Versicherungsbranche reagiert unterschiedlich auf Munich Re
Andere deutsche Versicherer bleiben vorerst in der Allianz. Die SV Sparkassenversicherung sieht keinen Anlass zum Austritt. Barmenia-Gothaer, Huk-Coburg, R+V und VKB ebenfalls nicht. Die LVM Versicherung beobachtet die Entwicklung, zieht aber keine Konsequenzen.
Die Allianz verweist auf den Nutzen gemeinsamer Partnerschaften für Unternehmen und Stakeholder. Die Provinzial prüft mögliche Folgen intern. Eine endgültige Bewertung steht aus.
Kritik an Berichtsflut und fehlender Wirksamkeit
Joachim Wenning, Vorstandschef von Munich Re, kritisierte im Handelsblatt-Interview die vielen Berichtspflichten. „All die Berichtspflichten, die Unternehmen über ihren CO2-Fußabdruck erfüllen müssen, haben nicht zu weniger Emissionen geführt“, lautete seine Einschätzung. Effektive Maßnahmen wie ein höherer CO₂-Preis fänden kaum politische Unterstützung.
Der Rückversicherer beanstandet auch die Komplexität internationaler Regulierungen. Unterschiedliche Standards erzeugen hohen Aufwand, ohne den Klimaschutz messbar voranzubringen. Die Bürokratie sei aus Sicht des Konzerns kaum noch tragbar.
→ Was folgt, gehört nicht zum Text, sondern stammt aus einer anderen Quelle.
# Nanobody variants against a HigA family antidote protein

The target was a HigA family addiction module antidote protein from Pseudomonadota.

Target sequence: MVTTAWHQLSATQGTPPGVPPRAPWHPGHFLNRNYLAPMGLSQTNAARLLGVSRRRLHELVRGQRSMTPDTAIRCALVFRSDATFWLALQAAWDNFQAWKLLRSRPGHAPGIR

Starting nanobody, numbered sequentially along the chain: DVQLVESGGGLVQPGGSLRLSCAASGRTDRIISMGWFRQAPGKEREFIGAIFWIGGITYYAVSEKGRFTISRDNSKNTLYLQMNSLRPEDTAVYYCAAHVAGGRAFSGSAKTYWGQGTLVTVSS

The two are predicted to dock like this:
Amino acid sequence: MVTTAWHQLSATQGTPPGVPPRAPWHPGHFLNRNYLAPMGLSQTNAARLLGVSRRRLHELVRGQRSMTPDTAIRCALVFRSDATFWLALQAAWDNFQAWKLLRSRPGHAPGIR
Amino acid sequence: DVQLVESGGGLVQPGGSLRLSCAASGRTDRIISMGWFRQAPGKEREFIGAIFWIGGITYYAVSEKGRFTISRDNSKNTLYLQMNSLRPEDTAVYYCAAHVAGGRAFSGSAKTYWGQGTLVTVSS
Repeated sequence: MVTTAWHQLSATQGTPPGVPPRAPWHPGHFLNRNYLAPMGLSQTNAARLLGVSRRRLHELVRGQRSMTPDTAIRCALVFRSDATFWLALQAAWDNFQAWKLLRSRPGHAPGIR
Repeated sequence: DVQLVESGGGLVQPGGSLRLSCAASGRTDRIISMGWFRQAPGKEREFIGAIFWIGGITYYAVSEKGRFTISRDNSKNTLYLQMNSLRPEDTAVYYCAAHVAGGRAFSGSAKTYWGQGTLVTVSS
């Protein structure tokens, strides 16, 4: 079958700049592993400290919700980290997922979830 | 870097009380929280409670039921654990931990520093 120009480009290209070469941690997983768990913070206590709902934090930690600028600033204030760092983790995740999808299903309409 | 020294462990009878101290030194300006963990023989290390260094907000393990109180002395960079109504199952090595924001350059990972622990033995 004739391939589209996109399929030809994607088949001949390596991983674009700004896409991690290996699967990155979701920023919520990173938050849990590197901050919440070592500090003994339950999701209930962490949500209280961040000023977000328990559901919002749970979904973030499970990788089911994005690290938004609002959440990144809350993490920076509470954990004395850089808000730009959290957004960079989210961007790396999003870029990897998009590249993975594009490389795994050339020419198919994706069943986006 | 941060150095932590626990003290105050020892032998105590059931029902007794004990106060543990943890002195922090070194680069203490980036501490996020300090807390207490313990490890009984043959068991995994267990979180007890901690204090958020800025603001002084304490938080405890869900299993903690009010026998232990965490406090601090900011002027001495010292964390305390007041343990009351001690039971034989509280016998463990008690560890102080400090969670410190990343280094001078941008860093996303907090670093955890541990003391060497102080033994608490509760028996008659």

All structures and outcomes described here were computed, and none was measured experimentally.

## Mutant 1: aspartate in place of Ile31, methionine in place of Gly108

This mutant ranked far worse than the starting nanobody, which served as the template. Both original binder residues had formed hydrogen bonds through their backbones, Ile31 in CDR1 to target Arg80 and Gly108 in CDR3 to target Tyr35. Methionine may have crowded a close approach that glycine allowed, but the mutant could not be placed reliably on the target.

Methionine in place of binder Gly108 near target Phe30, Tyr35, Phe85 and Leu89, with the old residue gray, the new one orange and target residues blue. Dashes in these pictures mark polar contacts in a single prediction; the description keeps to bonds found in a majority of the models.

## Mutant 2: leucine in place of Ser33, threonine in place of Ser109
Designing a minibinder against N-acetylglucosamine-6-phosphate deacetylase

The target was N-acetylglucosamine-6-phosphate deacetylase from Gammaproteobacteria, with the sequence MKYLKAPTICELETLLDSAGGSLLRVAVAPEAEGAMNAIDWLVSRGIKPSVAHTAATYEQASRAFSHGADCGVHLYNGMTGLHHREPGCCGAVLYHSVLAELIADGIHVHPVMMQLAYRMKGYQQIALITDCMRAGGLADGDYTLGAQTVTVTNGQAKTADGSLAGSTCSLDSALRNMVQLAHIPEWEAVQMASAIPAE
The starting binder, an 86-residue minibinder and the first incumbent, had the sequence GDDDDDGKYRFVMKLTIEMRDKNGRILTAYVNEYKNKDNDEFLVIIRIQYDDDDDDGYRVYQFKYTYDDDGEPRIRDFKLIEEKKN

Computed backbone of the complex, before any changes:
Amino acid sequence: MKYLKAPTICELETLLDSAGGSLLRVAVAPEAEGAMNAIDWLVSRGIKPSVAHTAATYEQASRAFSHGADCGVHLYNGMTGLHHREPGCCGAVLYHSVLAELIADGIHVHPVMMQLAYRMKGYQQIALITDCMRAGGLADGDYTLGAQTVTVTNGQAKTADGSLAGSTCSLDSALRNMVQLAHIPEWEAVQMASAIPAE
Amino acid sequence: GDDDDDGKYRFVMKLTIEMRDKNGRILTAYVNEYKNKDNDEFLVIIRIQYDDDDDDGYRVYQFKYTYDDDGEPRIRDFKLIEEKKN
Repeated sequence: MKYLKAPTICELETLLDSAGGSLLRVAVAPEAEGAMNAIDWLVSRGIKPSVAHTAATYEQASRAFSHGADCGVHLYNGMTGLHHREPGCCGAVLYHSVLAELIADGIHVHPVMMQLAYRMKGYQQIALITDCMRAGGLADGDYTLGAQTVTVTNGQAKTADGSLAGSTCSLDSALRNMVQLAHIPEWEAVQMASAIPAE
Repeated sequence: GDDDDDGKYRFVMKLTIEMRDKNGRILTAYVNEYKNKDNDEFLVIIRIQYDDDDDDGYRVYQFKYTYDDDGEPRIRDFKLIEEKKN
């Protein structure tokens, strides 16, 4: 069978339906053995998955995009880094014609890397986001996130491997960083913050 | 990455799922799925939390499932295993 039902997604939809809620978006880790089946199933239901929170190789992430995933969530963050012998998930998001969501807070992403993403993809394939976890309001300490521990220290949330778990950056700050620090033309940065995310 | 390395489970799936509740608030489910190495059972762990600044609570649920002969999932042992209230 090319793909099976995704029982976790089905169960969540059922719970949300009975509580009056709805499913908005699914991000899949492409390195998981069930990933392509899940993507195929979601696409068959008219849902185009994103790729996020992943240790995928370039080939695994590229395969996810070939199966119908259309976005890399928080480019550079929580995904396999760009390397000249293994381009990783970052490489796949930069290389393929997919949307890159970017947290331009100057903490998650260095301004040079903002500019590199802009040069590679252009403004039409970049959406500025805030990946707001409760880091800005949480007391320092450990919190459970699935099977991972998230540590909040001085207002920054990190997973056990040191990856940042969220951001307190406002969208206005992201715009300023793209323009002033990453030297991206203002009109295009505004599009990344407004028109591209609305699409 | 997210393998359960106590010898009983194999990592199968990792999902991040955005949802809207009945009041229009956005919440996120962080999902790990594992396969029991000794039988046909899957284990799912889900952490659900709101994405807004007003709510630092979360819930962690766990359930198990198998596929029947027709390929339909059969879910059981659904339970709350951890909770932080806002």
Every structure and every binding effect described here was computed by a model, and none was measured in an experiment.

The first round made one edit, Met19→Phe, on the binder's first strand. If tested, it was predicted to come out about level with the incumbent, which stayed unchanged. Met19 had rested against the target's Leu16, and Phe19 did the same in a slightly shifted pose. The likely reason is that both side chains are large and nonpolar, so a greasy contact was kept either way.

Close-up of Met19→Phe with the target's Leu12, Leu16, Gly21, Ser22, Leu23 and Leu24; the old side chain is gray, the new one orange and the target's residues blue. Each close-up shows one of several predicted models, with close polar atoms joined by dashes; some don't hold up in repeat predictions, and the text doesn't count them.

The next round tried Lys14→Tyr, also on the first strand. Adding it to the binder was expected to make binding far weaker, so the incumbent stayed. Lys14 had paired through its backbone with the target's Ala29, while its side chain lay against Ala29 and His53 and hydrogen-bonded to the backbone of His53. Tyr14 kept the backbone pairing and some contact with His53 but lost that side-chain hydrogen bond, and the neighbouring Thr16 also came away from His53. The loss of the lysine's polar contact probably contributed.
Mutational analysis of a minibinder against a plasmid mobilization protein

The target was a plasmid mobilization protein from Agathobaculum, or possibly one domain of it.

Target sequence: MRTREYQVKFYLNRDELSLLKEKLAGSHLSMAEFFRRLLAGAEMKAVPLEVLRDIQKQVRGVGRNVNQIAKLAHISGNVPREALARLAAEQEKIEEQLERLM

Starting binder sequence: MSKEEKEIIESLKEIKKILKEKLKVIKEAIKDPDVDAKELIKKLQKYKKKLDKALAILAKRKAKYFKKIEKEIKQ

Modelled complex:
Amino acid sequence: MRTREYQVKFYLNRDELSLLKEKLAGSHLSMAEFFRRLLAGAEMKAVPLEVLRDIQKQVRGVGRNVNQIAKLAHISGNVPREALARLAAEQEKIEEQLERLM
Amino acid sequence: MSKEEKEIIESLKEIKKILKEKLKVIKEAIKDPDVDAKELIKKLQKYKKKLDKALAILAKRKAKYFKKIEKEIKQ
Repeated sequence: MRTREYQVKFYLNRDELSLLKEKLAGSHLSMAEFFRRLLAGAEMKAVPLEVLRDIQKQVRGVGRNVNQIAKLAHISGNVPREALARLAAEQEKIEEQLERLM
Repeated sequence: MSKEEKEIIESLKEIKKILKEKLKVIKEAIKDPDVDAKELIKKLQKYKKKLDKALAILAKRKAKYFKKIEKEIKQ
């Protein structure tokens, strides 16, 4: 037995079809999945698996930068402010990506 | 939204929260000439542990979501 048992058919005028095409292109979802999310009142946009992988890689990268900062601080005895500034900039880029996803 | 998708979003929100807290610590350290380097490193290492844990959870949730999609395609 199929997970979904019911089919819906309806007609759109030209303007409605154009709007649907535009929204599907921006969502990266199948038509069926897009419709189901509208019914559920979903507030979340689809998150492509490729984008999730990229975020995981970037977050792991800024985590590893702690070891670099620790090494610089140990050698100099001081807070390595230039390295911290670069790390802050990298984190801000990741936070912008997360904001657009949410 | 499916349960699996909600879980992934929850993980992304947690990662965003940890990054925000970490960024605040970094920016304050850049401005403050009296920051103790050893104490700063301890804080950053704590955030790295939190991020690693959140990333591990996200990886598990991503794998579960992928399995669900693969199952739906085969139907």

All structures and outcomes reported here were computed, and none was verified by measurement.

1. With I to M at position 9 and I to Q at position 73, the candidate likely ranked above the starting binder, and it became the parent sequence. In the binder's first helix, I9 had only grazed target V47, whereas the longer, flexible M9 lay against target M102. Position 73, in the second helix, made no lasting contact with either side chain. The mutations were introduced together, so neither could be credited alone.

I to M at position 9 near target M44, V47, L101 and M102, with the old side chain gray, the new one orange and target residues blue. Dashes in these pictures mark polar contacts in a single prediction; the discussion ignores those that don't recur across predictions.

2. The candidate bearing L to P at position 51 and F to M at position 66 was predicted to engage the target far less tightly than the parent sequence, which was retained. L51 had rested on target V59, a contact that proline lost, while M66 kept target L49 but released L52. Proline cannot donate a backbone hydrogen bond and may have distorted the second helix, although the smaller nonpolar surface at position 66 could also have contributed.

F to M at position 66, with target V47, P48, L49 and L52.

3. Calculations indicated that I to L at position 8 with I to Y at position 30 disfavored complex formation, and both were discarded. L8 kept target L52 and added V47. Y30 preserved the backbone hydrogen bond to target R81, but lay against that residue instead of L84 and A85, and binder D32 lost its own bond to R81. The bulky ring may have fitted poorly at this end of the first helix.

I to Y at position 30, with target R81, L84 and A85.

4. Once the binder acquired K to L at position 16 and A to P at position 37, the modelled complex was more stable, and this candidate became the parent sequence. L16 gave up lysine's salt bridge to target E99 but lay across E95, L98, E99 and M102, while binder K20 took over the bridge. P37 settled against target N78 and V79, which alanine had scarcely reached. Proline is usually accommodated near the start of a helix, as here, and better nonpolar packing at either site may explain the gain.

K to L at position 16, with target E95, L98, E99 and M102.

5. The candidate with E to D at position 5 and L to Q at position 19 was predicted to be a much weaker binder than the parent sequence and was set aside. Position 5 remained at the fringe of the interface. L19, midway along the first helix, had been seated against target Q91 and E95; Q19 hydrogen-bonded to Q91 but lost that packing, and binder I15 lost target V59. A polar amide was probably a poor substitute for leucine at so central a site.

Munich Re zieht sich auch aus weiteren Netzwerken zurück
Neben der NZAOA beendet Munich Re auch die Mitgliedschaft in der Net Zero Asset Managers Initiative. Diese hatte ihre Arbeit bereits im Januar pausiert. Zudem folgen Austritte aus Climate Action 100+ sowie der Institutional Investors Group on Climate Change.
Bereits 2023 hatte sich Munich Re aus der Net-Zero Insurance Alliance verabschiedet. Damals hatten republikanische Generalstaatsanwälte aus den USA Druck aufgebaut. Sie bezweifelten die Rechtmäßigkeit der Klimabündnisse und warfen den Versicherern eine „aktivistische Klimaagenda“ vor.
Eigenständiger Kurs mit klarer Ausrichtung
Trotz des Rückzugs bekräftigt Munich Re das Klimaschutzengagement. Die bisherigen Ziele für 2025 seien erreicht oder übertroffen. Neue Zielmarken sollen Ende des Jahres im Rahmen einer überarbeiteten Unternehmensstrategie folgen. Die Botschaft ist klar: weniger Abstimmung, mehr Eigenverantwortung.
Der Strategiewechsel könnte Nachahmer finden – nicht nur in der Branche, sondern auch bei anderen global tätigen Finanzunternehmen.